Depuis Chlef, Lamine Osmani envoie des piques au gouvernement

La campagne électorale des législatives du 12 juin prochain commence sur les chapeaux de roues. Contrairement aux précédentes échéances lors desquelles les résultats étaient connus d’avance, cette fois l’issue semble incertaine.

Alors, les chefs de partis, dans l’objectif de prendre le pouls des citoyens, ont pris leur bâton de pèlerin et commencent à sillonner l’Algérie. Ils disposent de vingt jours pour les convaincre, ce qui n’est pas une mince affaire.

Dans ce cadre, Lamine Osmani, président du parti Sawt Echaâb, a organisé ce samedi un meeting à Chlef. Depuis le centre-ouest du pays, il a envoyé quelques piques au gouvernement présidé par Abdelaziz Djerad.

« Le citoyen apprend en direct les instructions (du président de la République). Mais il existe un problème d’exécution en raison de l’action contradictoire et non homogène du gouvernement », a-t-il asséné.

L’homme politique a fait part de sa stupéfaction, estimant qu’il est inconcevable que les Algériens vivent chichement dans un pays immense et riche. Un pays « à la position géographique stratégique doté de compétences hautement qualifiées », a-t-il souligné.

Et de préciser, « nous ne sommes pas un comité de soutien. Ce que nous disons est logique sans l’intention d’applaudir qui que ce soit. Nous sommes au service de l’Algérie uniquement ».

A Chlef, Lamine Osmani a défendu le concept de l’Algérie nouvelle. « La différence n’est pas synonyme de désaccord.
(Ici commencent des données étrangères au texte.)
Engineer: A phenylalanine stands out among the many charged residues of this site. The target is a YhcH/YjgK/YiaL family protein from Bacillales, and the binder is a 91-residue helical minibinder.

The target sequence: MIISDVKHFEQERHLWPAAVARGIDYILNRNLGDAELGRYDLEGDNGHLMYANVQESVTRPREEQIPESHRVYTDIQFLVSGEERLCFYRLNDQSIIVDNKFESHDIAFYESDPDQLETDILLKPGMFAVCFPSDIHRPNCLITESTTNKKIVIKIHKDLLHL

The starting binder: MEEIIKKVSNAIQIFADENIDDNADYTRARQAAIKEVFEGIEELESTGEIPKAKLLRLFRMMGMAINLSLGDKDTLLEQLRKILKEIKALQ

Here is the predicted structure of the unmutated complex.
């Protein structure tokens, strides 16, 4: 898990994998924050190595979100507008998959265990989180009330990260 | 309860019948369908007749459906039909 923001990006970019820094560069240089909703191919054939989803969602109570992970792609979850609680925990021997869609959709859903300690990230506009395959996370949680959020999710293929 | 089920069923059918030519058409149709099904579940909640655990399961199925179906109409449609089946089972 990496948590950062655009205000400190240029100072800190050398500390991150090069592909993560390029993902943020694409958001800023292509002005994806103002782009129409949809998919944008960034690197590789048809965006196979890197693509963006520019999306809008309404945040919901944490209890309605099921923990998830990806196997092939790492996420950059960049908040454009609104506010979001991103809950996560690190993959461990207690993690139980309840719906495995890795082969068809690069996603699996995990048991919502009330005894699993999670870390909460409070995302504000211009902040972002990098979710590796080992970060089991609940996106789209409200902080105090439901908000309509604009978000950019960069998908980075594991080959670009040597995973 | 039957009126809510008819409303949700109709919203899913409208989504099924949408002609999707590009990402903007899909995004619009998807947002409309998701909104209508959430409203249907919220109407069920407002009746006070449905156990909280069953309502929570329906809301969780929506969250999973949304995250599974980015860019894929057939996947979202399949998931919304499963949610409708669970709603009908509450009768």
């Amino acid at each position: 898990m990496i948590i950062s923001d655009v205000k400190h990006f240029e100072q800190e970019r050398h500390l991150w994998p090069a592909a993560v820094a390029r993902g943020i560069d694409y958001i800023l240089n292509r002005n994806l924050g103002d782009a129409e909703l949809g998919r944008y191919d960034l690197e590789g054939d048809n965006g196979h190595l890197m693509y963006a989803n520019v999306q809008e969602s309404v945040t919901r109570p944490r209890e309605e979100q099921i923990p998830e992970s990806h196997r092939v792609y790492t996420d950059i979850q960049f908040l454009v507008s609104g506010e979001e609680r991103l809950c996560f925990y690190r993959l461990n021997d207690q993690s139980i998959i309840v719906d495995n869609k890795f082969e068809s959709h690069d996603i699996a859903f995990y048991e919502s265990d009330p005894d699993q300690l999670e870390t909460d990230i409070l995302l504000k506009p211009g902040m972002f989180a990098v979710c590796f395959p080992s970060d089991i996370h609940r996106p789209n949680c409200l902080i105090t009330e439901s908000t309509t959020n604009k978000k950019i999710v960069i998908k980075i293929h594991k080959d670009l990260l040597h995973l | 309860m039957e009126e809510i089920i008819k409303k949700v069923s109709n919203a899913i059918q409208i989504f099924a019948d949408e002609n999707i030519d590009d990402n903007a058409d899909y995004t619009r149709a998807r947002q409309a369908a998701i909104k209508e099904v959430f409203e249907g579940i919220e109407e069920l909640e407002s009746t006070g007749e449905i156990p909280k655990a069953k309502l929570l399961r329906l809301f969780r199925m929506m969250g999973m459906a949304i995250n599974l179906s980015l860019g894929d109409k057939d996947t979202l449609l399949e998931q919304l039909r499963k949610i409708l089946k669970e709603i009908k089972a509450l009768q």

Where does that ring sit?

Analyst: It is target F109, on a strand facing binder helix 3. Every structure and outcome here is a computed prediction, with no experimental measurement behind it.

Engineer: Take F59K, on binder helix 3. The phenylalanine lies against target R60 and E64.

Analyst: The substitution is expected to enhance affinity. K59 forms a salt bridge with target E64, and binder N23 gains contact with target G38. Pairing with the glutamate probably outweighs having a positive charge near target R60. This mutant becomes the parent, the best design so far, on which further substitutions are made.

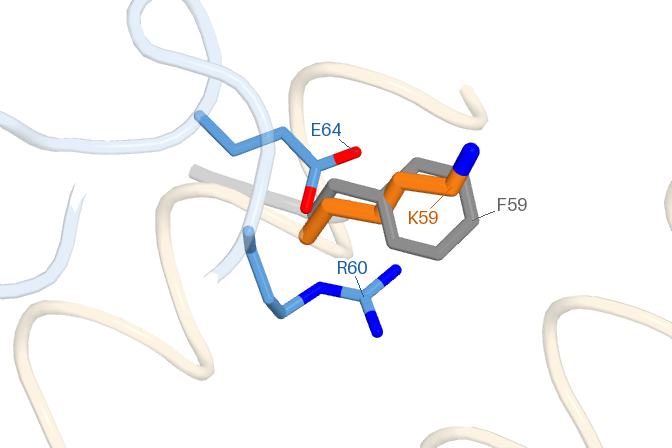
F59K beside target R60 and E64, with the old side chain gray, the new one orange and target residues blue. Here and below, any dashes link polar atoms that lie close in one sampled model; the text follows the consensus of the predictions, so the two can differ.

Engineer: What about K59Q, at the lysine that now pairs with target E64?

Nous ne prétendons pas représenter le patriotisme et la démocratie, mais il est certain que nous sommes fiers de notre appartenance à l’Algérie », a-t-il exposé.

Et de plaider, « Les références éternelles du parti sont l’islam, le patriotisme, les identités arabe et amazigh ainsi que la déclaration du 1er novembre ».

Enfin, le président de Sawt Echaâb a justifié la participation de sa formation aux législatives. Pour lui, c’est une prise de responsabilité qui découle de la sacralisation des sacrifices des martyrs de la Guerre de libération nationale.